Exercise material:

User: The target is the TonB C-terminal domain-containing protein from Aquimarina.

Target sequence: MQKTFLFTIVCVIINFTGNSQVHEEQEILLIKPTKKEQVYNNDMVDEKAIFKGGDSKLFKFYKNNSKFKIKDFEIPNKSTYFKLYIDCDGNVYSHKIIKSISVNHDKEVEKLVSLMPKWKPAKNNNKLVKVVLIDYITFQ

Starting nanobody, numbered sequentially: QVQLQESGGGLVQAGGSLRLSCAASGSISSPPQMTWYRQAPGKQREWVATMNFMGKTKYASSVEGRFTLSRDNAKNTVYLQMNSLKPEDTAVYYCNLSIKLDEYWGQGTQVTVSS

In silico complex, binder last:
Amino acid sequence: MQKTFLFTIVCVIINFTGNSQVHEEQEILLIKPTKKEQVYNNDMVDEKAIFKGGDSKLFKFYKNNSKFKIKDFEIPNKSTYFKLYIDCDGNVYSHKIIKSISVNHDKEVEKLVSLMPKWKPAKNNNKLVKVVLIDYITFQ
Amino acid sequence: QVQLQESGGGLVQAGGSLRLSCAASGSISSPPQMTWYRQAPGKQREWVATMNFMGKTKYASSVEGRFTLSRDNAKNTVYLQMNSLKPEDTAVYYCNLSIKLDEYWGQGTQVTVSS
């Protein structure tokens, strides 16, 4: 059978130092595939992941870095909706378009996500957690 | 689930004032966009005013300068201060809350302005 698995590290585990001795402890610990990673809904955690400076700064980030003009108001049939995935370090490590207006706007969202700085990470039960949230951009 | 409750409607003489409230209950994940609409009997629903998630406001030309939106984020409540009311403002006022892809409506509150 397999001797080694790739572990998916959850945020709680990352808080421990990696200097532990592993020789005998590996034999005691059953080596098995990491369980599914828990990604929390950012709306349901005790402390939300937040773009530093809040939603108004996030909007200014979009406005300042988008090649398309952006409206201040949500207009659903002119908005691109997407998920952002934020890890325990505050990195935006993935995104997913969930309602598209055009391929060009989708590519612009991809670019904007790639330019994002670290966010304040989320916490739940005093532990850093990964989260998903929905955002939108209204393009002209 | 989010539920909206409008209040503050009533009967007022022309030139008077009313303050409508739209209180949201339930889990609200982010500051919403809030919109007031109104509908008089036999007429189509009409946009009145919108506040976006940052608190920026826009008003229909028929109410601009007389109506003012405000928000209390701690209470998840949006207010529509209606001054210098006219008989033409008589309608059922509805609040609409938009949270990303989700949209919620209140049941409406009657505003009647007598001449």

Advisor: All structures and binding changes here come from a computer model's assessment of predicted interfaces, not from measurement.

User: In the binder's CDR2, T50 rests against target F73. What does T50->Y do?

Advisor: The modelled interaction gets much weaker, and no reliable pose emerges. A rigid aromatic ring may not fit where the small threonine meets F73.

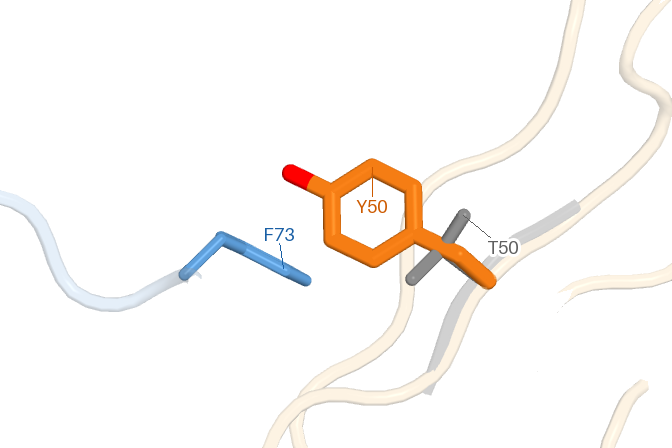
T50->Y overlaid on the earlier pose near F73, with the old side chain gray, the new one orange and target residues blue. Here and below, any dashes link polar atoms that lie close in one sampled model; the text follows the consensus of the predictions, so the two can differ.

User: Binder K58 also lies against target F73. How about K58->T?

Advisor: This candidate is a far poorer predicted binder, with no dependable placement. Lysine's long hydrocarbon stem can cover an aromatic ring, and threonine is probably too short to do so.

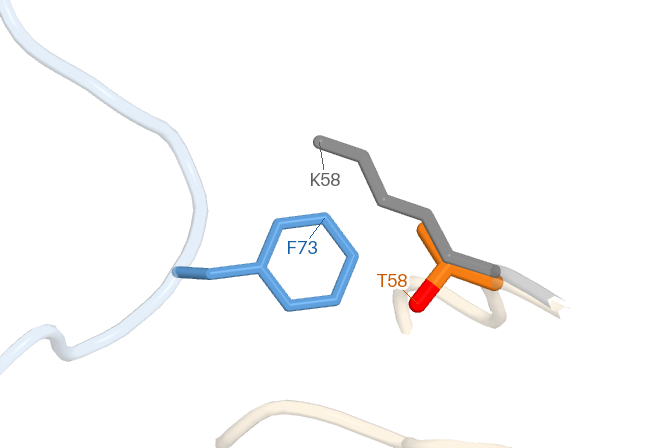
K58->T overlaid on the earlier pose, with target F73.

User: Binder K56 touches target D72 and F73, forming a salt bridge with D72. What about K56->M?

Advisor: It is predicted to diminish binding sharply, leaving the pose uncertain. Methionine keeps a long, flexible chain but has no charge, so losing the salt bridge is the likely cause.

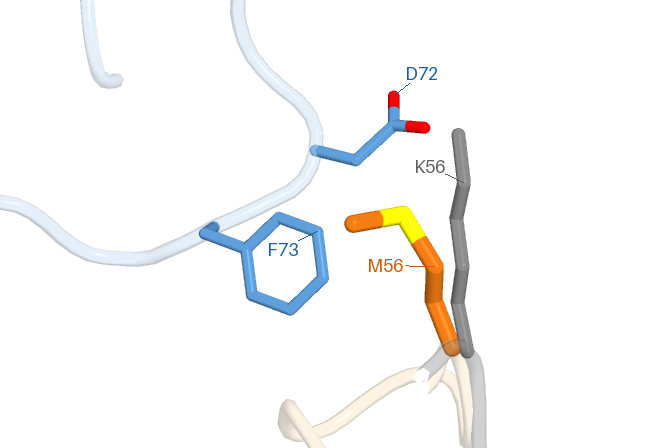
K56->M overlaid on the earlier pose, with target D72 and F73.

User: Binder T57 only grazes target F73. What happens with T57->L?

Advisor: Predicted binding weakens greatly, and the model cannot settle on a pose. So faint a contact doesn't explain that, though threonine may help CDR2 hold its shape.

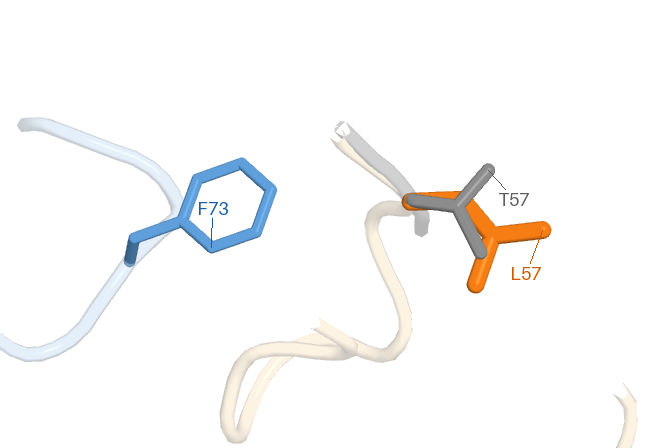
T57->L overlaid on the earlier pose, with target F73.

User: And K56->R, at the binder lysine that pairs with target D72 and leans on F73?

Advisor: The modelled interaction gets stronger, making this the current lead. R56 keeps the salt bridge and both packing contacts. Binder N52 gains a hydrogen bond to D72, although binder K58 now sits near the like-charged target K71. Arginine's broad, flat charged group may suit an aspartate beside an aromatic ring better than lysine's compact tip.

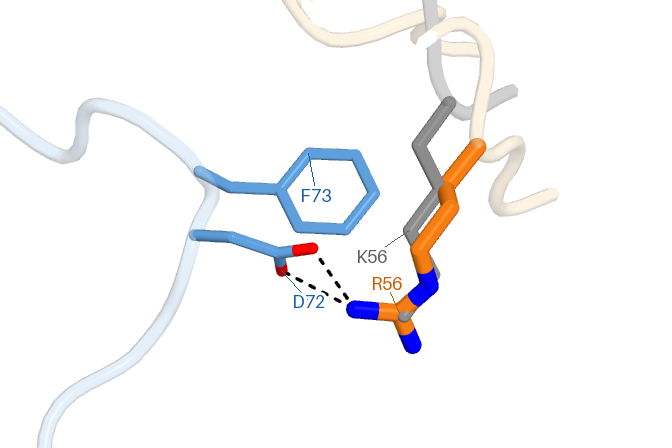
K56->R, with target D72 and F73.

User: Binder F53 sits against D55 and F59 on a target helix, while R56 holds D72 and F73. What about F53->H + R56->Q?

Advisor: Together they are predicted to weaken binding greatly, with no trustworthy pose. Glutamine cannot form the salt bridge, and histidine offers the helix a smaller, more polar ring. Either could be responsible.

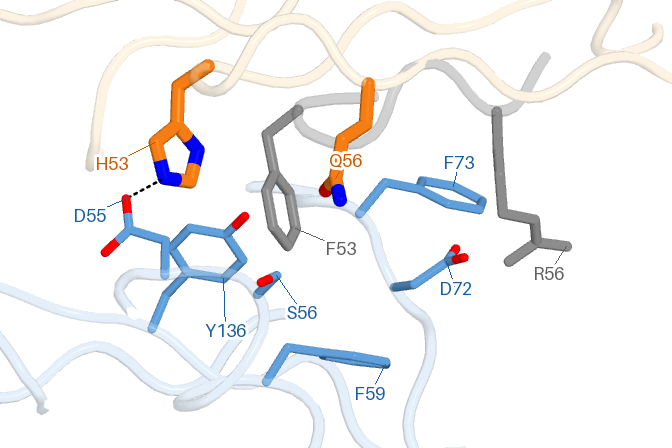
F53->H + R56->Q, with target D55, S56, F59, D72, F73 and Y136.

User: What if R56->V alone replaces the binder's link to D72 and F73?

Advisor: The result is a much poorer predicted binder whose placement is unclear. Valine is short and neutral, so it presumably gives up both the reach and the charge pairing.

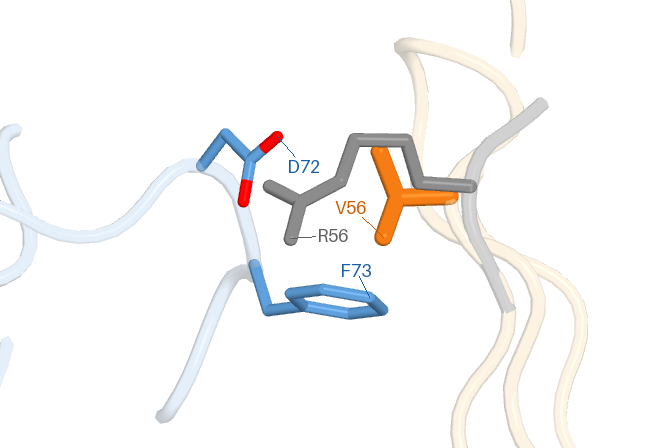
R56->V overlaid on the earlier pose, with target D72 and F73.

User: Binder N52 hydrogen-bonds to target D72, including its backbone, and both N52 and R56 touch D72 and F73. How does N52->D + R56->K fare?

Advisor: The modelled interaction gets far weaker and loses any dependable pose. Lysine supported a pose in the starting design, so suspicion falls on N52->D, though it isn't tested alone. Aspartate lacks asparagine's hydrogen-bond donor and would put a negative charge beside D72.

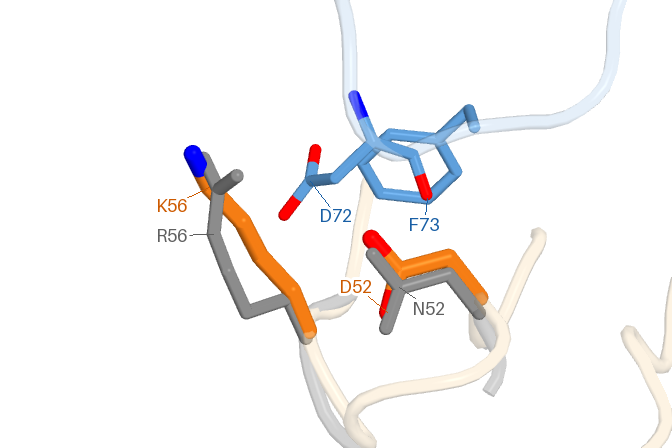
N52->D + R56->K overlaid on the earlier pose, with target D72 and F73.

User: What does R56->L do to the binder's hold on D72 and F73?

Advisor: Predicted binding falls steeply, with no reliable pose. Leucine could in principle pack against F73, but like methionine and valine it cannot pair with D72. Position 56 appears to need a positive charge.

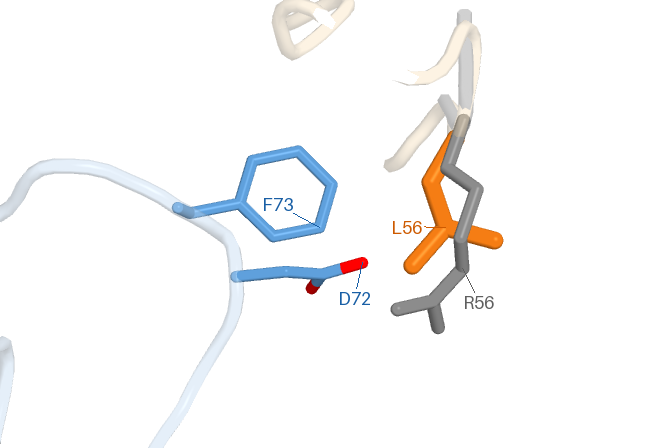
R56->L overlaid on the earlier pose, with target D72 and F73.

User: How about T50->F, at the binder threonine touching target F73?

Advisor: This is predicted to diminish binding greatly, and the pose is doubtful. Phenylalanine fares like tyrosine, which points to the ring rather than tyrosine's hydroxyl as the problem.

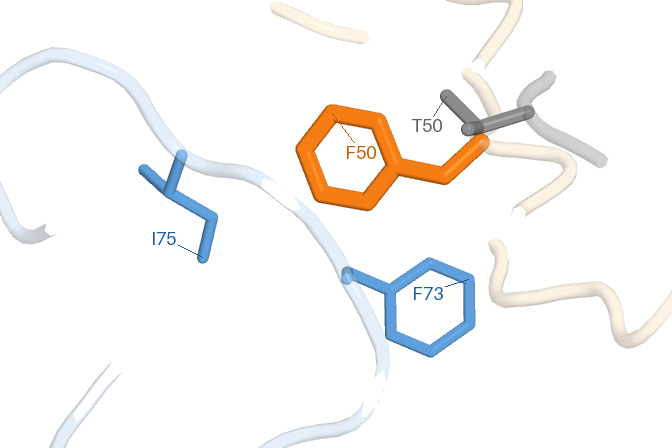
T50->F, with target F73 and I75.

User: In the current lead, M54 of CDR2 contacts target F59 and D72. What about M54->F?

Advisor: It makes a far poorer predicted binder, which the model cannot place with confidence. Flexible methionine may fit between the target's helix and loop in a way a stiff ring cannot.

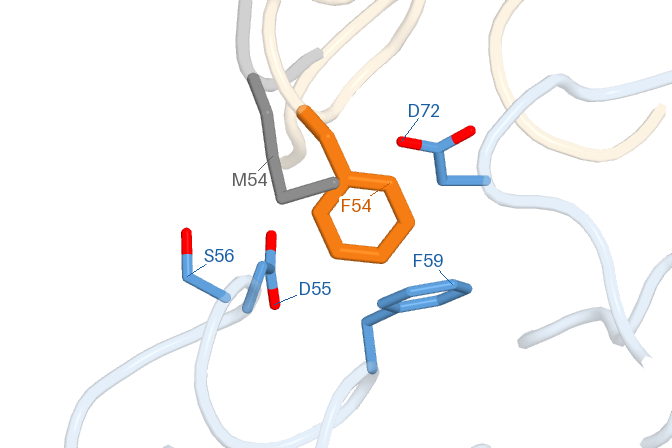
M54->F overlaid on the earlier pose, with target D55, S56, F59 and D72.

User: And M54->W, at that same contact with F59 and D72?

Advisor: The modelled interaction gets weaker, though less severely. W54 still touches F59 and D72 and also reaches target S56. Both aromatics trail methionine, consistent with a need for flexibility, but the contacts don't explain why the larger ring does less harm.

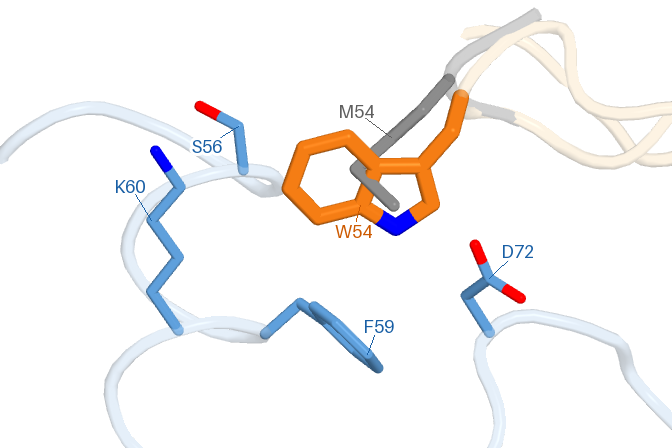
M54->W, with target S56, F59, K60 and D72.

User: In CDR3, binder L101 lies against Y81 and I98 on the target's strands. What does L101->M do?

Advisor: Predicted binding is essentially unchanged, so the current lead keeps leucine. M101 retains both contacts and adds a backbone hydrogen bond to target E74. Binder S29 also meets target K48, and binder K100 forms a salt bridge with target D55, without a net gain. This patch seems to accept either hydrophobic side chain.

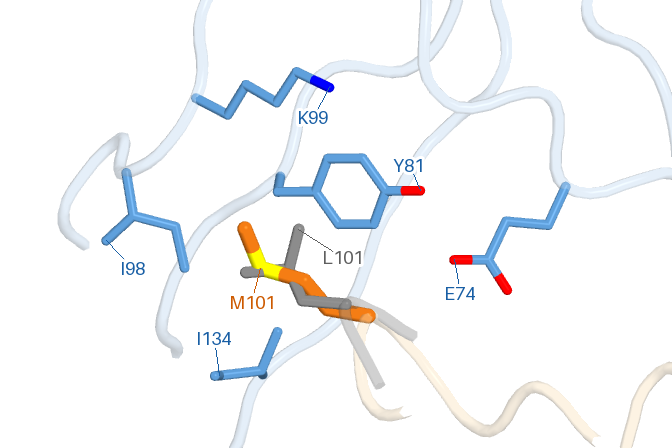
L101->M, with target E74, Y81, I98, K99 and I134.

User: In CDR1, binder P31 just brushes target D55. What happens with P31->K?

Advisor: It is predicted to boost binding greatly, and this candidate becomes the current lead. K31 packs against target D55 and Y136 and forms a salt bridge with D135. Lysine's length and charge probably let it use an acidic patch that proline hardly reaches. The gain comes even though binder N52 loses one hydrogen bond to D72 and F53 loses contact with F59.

Work item:
For the word "long", find all matching lines in the entries above and copy them out.

Output below:
Advisor: This candidate is a far poorer predicted binder, with no dependable placement. Lysine's long hydrocarbon stem can cover an aromatic ring, and threonine is probably too short to do so.
Advisor: It is predicted to diminish binding sharply, leaving the pose uncertain. Methionine keeps a long, flexible chain but has no charge, so losing the salt bridge is the likely cause.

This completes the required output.